Para o presidente da Ordem dos Advogados no Piauí, Willian Guimarães, a interdição do CEM só agravaria o problema da falta de unidades socioeducativas no estado. Ele apontou como solução paleativa a reforma do antigo Centro Educacional de Internação Provisória (Ceip), que fica atrás do prédio.

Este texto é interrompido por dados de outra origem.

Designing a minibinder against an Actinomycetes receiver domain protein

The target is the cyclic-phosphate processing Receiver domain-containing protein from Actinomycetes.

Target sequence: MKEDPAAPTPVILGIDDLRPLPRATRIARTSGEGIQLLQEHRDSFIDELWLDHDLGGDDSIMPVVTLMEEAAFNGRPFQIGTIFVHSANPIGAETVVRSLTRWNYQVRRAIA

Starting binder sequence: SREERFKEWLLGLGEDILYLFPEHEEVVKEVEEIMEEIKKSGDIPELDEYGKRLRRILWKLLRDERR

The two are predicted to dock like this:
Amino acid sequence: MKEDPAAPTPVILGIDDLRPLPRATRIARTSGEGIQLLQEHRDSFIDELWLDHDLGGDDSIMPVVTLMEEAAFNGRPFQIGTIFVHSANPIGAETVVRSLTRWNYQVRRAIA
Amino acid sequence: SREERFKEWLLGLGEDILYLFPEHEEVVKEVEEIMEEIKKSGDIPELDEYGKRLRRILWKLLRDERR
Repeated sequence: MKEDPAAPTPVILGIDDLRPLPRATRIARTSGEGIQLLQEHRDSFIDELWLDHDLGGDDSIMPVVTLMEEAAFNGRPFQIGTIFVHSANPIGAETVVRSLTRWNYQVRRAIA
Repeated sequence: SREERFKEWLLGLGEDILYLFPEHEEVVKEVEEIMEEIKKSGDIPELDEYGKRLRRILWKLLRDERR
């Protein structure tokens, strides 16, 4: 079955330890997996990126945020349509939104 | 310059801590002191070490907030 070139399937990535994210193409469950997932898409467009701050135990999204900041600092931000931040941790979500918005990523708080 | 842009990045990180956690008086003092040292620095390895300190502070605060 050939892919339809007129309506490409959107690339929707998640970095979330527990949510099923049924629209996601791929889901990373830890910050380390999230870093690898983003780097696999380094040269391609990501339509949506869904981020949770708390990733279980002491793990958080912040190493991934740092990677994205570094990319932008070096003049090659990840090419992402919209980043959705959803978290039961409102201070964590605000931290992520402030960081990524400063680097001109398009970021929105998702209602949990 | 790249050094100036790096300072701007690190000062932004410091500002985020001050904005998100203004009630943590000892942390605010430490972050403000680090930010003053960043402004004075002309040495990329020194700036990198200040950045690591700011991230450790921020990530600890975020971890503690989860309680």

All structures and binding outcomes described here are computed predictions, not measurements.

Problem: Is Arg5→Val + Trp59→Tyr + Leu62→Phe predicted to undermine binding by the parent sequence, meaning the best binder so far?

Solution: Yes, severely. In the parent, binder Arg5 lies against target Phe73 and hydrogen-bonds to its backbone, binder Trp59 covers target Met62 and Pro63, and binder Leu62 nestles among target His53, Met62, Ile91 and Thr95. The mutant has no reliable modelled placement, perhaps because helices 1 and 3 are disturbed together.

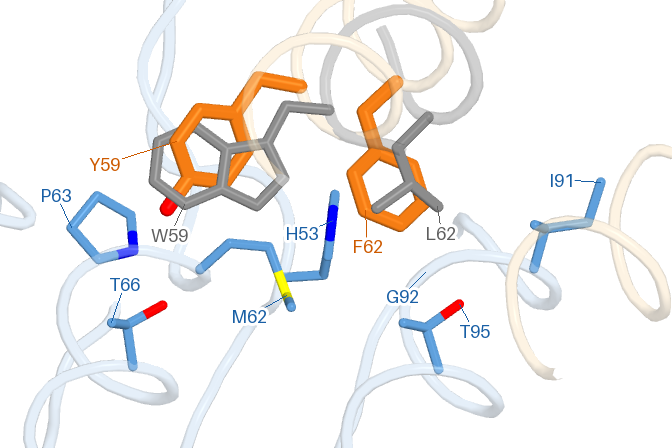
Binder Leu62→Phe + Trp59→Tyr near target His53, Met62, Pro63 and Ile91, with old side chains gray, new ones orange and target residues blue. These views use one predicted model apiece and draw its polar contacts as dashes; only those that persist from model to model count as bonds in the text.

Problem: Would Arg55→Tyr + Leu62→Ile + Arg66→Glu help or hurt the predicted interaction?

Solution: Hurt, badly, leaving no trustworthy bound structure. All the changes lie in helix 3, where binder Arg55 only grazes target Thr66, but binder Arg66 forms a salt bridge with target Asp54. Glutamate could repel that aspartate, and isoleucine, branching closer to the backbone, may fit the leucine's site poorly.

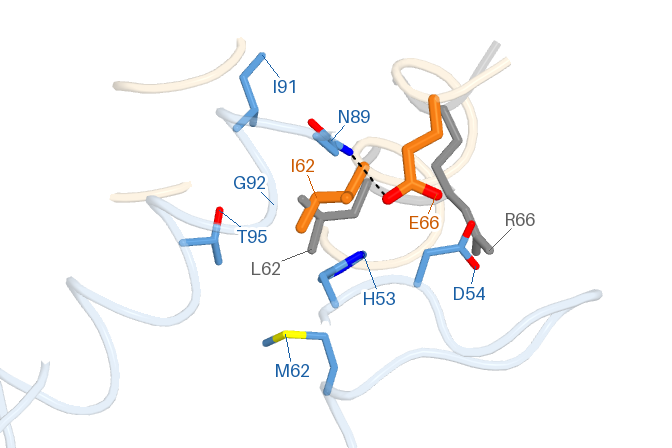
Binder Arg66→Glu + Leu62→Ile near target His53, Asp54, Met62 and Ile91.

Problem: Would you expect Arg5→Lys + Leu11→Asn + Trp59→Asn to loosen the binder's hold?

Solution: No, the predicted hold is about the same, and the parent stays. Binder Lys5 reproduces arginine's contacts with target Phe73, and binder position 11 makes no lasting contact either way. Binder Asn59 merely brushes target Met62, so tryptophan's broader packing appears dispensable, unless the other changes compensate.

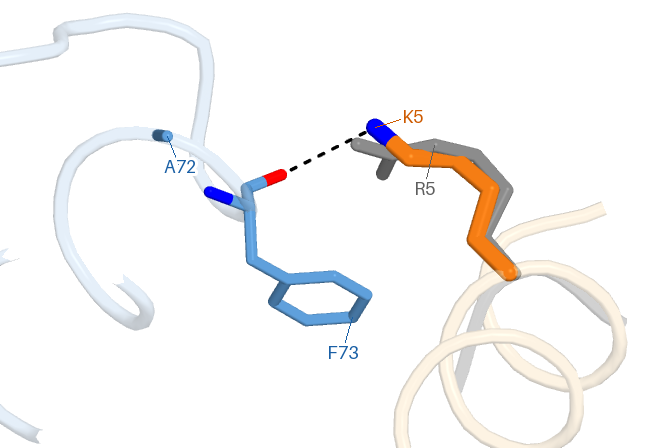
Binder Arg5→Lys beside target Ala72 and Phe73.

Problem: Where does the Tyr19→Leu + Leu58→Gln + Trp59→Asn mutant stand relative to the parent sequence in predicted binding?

"A ativação deste complexo conseguiria sanar o problema do CEM, mas é uma solução provisória até a construção de uma nova unidade. Precisamos imediatamente de um outro centro, porque a alteração do Estatuto da Criança e do Adolescente deve aumentar o período de internação de oito para 10 anos e em consequência a demanda de internos",
comentou.

Segundo William Guimarães, atualmente o Centro Educacional Masculino abriga 83 internos, 20 a mais do que sua capacidade. Outros problemas apontados pelo presidente durante a vistoria foram: falta de colchões em todos os alojamentos, insuficiência de educadores e estrutura precária, com uma fossa estourada numa das celas.

Do resultado da vistoria, o presidente da OAB-PI pretende elaborar um relatório, que será entregue ao governo do estado e a direção do CEM. "Vamos solicitar uma audiência com o governador e cobrar dele o investimento para a reforma deste centro como a construção de um novo. Soubemos que a União disponibilizou R$ 5,5 milhões para a nova unidade, mas que há risco de devolução do valor porque o estado não tem tido eficiência da aplicação desses valores. Não podemos aceitar este retorno", completou.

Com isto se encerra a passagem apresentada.